Introduction: Covid 19 is a respiratory system disease caused by SARS-COV2. Geriatric patients with Covid-19 equipped with multiple comorbidities and a high vulnerability have high morbidity and mortality rates.Case illustrations: A 75-year-old woman presents with confusion and fever. She was treated in the previous hospital for 7 days, experienced a deterioration of consciousness and had respiratory failure, thus was referred to Kariadi Hospital.She had comorbid hypertension, type 2 diabetes mellitus and grade 2 osteoarthritis genu bilateral.
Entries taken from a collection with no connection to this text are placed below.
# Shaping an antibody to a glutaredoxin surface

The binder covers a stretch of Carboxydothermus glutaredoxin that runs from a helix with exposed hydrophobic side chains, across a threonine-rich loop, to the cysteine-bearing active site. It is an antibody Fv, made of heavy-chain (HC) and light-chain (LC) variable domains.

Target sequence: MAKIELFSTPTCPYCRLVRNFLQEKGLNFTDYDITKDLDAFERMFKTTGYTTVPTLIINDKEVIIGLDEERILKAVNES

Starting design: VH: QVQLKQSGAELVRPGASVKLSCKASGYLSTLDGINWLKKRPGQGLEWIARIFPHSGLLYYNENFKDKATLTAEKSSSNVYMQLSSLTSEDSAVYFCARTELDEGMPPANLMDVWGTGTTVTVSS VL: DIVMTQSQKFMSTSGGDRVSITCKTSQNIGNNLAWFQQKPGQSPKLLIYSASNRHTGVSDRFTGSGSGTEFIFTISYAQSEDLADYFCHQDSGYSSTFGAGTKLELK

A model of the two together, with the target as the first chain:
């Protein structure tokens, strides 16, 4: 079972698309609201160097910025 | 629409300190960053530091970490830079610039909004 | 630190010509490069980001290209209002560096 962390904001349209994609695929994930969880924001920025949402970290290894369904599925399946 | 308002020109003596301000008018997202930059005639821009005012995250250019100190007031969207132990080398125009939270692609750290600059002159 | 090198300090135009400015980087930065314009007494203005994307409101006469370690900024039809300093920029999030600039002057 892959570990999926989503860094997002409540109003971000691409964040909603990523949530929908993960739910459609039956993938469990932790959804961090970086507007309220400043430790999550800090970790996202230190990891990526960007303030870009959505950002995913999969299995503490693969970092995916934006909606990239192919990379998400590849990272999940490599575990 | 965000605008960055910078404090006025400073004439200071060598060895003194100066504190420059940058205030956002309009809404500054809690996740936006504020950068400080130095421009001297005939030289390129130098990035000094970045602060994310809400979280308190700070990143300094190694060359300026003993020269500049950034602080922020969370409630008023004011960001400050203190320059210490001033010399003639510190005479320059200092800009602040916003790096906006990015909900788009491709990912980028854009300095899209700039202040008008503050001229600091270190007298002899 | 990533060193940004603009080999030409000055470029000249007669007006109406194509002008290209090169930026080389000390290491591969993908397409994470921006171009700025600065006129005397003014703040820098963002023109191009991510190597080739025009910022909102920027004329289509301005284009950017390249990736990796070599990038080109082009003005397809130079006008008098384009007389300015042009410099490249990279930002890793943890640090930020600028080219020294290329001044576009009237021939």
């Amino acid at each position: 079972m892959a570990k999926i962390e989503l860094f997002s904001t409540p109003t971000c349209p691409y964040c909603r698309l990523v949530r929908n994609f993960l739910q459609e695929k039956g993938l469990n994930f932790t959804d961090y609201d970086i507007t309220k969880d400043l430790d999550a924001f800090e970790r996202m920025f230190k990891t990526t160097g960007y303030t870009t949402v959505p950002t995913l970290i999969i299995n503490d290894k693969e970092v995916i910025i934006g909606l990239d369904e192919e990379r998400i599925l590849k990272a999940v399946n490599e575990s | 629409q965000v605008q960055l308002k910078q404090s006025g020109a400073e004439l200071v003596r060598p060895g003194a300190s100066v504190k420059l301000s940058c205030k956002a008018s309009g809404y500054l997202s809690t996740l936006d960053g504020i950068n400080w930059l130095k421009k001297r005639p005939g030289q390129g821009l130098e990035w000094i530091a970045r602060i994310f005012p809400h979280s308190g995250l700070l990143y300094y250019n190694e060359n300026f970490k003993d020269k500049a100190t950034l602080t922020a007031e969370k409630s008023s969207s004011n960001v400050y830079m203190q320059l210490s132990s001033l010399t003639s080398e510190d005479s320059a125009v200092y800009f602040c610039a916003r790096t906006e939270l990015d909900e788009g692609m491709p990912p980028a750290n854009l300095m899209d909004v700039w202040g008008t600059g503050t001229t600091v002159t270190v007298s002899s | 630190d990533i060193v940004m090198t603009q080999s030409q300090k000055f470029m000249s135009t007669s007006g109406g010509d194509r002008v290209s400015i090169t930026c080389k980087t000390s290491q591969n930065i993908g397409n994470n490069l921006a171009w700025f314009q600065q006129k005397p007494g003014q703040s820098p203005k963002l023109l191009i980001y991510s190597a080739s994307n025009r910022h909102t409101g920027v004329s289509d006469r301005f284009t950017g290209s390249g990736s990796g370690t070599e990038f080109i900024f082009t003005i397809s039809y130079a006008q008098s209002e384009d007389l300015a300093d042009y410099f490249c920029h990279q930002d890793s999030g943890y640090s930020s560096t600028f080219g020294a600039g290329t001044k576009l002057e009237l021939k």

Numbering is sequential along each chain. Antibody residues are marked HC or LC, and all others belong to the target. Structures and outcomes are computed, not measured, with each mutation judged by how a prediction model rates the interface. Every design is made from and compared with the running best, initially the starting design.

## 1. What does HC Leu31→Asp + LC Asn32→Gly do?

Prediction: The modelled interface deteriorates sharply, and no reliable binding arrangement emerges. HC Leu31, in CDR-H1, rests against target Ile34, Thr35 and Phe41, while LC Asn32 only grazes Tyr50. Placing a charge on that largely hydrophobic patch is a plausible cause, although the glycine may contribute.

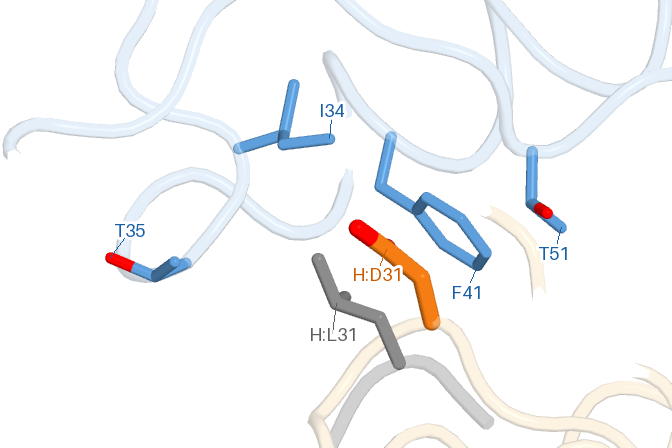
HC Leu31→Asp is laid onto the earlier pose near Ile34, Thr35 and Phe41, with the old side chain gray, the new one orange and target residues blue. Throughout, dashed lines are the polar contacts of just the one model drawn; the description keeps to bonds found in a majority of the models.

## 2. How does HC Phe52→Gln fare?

Bodyweight 45kg, height 150cm, BMI 20kg/m2,blood pressure 100/58 mmHg,pulse 110x/minute, Respiratory rate 28x/minute, Temperature 38.5?, 93% oxygen saturation, Frailty Index 0.7, Katz Index G, Norton score 11/20. Leucocytes 9100,Lymphocytes 10%, Neutrophil Lymphocyte Ratio 2.2, Blood Glucose 247mg/dL, CRP 4.41mg/dL, Ferritin 5472.28,D-Dimer >20,000ug/dL, Fibrinogen498 mg/dL, Procalcitonin 0.39, Chest X-ray showed pneumonia infiltrates with cardiomegaly. The RT-PCR swab examination showed positive SARS-Cov-2. Brain CT showed lacunar infarct and aging atrophy cerebral. the patient was admitted to intensive isolation room because of acute respiratory distress syndrome and covid coagulopathy. After clinical improvement, the next problems that must be addressed in isolation rooms are frail, confusion, cerebral syndrome, immobility and grade 1 decubitus.Conclusion: Management of frail geriatric patients with Covid-19 has its challenges because of the high mortality rate. It requires a comprehensive and multidisciplinary approach.